### [Assignment]
Could you transcribe every record below exactly, leaving out any pictures?

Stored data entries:
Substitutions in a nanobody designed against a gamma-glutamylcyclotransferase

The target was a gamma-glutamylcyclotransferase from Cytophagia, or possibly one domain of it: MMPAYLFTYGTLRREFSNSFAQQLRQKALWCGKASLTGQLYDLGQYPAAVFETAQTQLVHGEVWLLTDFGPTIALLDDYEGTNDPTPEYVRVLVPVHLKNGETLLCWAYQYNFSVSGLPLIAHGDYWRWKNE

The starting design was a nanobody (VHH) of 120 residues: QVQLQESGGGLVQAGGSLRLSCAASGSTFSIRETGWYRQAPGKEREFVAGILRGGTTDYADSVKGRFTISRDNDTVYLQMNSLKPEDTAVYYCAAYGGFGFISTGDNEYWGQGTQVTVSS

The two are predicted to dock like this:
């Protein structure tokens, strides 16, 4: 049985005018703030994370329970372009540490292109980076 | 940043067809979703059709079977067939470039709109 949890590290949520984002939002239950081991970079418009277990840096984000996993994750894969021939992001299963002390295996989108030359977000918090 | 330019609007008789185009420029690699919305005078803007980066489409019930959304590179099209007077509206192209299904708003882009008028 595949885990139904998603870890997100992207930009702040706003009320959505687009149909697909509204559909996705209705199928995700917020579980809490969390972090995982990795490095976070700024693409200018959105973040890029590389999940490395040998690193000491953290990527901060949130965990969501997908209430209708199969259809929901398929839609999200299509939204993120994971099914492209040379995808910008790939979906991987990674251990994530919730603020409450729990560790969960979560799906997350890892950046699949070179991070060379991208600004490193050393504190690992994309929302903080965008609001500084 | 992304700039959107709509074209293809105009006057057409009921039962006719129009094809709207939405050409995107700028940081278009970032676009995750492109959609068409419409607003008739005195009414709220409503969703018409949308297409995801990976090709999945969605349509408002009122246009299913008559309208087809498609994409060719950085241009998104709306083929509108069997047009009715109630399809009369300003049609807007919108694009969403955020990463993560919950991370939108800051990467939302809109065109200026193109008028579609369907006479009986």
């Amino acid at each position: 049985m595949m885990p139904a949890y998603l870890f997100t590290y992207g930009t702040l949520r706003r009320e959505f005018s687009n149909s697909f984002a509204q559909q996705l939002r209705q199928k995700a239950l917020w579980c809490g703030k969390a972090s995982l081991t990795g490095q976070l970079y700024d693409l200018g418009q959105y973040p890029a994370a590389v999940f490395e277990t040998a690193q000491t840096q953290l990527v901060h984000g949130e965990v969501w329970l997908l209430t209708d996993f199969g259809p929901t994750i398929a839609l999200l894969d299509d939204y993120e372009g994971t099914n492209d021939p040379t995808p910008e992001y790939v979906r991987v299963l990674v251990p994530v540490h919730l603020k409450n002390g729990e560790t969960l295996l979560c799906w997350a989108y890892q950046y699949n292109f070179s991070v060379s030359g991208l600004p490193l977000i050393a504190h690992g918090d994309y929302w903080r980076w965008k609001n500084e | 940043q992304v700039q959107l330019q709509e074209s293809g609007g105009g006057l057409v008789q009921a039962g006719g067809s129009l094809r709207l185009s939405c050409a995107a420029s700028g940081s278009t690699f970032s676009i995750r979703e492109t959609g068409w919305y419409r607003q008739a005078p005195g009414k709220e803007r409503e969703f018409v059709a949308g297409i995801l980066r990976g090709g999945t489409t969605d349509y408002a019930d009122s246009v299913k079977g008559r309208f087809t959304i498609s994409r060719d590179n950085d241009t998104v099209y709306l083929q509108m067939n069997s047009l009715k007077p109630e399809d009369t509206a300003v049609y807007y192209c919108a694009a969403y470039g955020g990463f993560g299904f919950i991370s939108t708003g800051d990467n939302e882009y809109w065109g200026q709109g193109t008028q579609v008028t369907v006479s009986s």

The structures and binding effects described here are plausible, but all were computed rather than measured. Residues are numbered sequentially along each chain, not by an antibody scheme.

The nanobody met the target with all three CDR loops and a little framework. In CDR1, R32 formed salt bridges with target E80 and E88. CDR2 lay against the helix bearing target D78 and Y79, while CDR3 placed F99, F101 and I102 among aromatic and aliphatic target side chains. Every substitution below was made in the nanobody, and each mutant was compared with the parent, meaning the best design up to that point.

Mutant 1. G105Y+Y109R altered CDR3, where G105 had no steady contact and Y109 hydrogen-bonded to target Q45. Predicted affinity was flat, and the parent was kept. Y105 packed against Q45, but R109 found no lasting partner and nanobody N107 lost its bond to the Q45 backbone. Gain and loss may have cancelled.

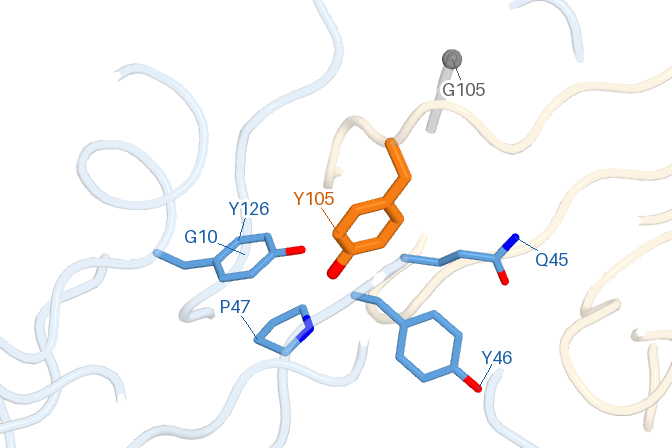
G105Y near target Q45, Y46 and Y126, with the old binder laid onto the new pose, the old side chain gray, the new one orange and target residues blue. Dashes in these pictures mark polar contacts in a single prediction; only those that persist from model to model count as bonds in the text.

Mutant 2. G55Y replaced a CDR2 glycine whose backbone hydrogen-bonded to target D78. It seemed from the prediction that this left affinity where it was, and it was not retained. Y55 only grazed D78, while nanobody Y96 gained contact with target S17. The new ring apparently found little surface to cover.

### [Answer section]
Substitutions in a nanobody designed against a gamma-glutamylcyclotransferase

The target was a gamma-glutamylcyclotransferase from Cytophagia, or possibly one domain of it: MMPAYLFTYGTLRREFSNSFAQQLRQKALWCGKASLTGQLYDLGQYPAAVFETAQTQLVHGEVWLLTDFGPTIALLDDYEGTNDPTPEYVRVLVPVHLKNGETLLCWAYQYNFSVSGLPLIAHGDYWRWKNE

The starting design was a nanobody (VHH) of 120 residues: QVQLQESGGGLVQAGGSLRLSCAASGSTFSIRETGWYRQAPGKEREFVAGILRGGTTDYADSVKGRFTISRDNDTVYLQMNSLKPEDTAVYYCAAYGGFGFISTGDNEYWGQGTQVTVSS

The two are predicted to dock like this:
């Protein structure tokens, strides 16, 4: 049985005018703030994370329970372009540490292109980076 | 940043067809979703059709079977067939470039709109 949890590290949520984002939002239950081991970079418009277990840096984000996993994750894969021939992001299963002390295996989108030359977000918090 | 330019609007008789185009420029690699919305005078803007980066489409019930959304590179099209007077509206192209299904708003882009008028 595949885990139904998603870890997100992207930009702040706003009320959505687009149909697909509204559909996705209705199928995700917020579980809490969390972090995982990795490095976070700024693409200018959105973040890029590389999940490395040998690193000491953290990527901060949130965990969501997908209430209708199969259809929901398929839609999200299509939204993120994971099914492209040379995808910008790939979906991987990674251990994530919730603020409450729990560790969960979560799906997350890892950046699949070179991070060379991208600004490193050393504190690992994309929302903080965008609001500084 | 992304700039959107709509074209293809105009006057057409009921039962006719129009094809709207939405050409995107700028940081278009970032676009995750492109959609068409419409607003008739005195009414709220409503969703018409949308297409995801990976090709999945969605349509408002009122246009299913008559309208087809498609994409060719950085241009998104709306083929509108069997047009009715109630399809009369300003049609807007919108694009969403955020990463993560919950991370939108800051990467939302809109065109200026193109008028579609369907006479009986």
């Amino acid at each position: 049985m595949m885990p139904a949890y998603l870890f997100t590290y992207g930009t702040l949520r706003r009320e959505f005018s687009n149909s697909f984002a509204q559909q996705l939002r209705q199928k995700a239950l917020w579980c809490g703030k969390a972090s995982l081991t990795g490095q976070l970079y700024d693409l200018g418009q959105y973040p890029a994370a590389v999940f490395e277990t040998a690193q000491t840096q953290l990527v901060h984000g949130e965990v969501w329970l997908l209430t209708d996993f199969g259809p929901t994750i398929a839609l999200l894969d299509d939204y993120e372009g994971t099914n492209d021939p040379t995808p910008e992001y790939v979906r991987v299963l990674v251990p994530v540490h919730l603020k409450n002390g729990e560790t969960l295996l979560c799906w997350a989108y890892q950046y699949n292109f070179s991070v060379s030359g991208l600004p490193l977000i050393a504190h690992g918090d994309y929302w903080r980076w965008k609001n500084e | 940043q992304v700039q959107l330019q709509e074209s293809g609007g105009g006057l057409v008789q009921a039962g006719g067809s129009l094809r709207l185009s939405c050409a995107a420029s700028g940081s278009t690699f970032s676009i995750r979703e492109t959609g068409w919305y419409r607003q008739a005078p005195g009414k709220e803007r409503e969703f018409v059709a949308g297409i995801l980066r990976g090709g999945t489409t969605d349509y408002a019930d009122s246009v299913k079977g008559r309208f087809t959304i498609s994409r060719d590179n950085d241009t998104v099209y709306l083929q509108m067939n069997s047009l009715k007077p109630e399809d009369t509206a300003v049609y807007y192209c919108a694009a969403y470039g955020g990463f993560g299904f919950i991370s939108t708003g800051d990467n939302e882009y809109w065109g200026q709109g193109t008028q579609v008028t369907v006479s009986s």

The structures and binding effects described here are plausible, but all were computed rather than measured. Residues are numbered sequentially along each chain, not by an antibody scheme.

The nanobody met the target with all three CDR loops and a little framework. In CDR1, R32 formed salt bridges with target E80 and E88. CDR2 lay against the helix bearing target D78 and Y79, while CDR3 placed F99, F101 and I102 among aromatic and aliphatic target side chains. Every substitution below was made in the nanobody, and each mutant was compared with the parent, meaning the best design up to that point.

Mutant 1. G105Y+Y109R altered CDR3, where G105 had no steady contact and Y109 hydrogen-bonded to target Q45. Predicted affinity was flat, and the parent was kept. Y105 packed against Q45, but R109 found no lasting partner and nanobody N107 lost its bond to the Q45 backbone. Gain and loss may have cancelled.

G105Y near target Q45, Y46 and Y126, with the old binder laid onto the new pose, the old side chain gray, the new one orange and target residues blue. Dashes in these pictures mark polar contacts in a single prediction; only those that persist from model to model count as bonds in the text.

Mutant 2. G55Y replaced a CDR2 glycine whose backbone hydrogen-bonded to target D78. It seemed from the prediction that this left affinity where it was, and it was not retained. Y55 only grazed D78, while nanobody Y96 gained contact with target S17. The new ring apparently found little surface to cover.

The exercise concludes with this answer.